== Task goal ==
Report the count of lines below in which the string "starting" occurs; include nothing else.

---------------

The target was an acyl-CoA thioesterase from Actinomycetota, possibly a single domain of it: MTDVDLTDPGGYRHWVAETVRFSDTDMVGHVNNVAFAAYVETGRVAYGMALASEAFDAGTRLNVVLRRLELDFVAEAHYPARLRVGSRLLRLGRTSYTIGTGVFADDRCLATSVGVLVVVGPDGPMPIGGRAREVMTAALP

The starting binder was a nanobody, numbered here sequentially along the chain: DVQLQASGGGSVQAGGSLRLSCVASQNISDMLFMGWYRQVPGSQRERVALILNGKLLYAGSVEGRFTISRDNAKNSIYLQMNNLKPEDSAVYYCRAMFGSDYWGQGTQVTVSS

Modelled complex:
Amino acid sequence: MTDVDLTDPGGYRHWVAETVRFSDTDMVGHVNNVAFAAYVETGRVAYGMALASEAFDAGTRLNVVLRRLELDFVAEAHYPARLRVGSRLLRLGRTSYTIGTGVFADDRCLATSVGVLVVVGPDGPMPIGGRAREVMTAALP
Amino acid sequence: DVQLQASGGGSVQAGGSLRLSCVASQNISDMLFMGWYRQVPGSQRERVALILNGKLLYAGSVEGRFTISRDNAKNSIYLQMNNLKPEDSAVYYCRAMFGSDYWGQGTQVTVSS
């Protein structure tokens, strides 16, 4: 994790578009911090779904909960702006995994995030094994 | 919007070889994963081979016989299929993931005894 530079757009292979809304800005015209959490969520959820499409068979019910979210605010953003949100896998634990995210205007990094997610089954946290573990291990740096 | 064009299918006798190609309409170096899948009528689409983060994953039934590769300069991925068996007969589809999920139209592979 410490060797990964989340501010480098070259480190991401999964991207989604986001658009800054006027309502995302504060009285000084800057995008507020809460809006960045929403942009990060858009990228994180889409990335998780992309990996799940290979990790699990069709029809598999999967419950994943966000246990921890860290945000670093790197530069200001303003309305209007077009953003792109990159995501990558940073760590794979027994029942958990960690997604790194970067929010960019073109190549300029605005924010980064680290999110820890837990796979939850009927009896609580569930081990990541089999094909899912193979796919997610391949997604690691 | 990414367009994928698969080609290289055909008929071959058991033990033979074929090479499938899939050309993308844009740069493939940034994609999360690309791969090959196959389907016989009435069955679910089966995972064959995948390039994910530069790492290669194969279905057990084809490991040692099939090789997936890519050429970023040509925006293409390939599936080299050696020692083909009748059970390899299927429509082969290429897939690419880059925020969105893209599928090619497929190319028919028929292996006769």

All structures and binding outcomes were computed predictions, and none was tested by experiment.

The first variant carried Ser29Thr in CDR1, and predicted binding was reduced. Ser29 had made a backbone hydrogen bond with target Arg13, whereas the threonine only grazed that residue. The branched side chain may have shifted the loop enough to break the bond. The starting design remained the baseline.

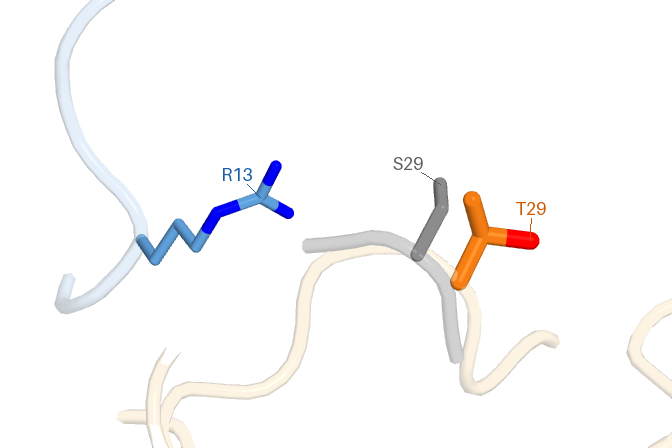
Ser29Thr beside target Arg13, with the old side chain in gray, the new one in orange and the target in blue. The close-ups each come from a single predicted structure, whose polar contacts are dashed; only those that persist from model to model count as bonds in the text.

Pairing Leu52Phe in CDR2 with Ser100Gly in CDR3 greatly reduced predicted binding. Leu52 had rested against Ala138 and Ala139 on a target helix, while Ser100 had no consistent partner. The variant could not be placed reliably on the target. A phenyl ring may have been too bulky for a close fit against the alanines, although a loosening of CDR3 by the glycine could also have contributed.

---------------

== Problem solution ==
2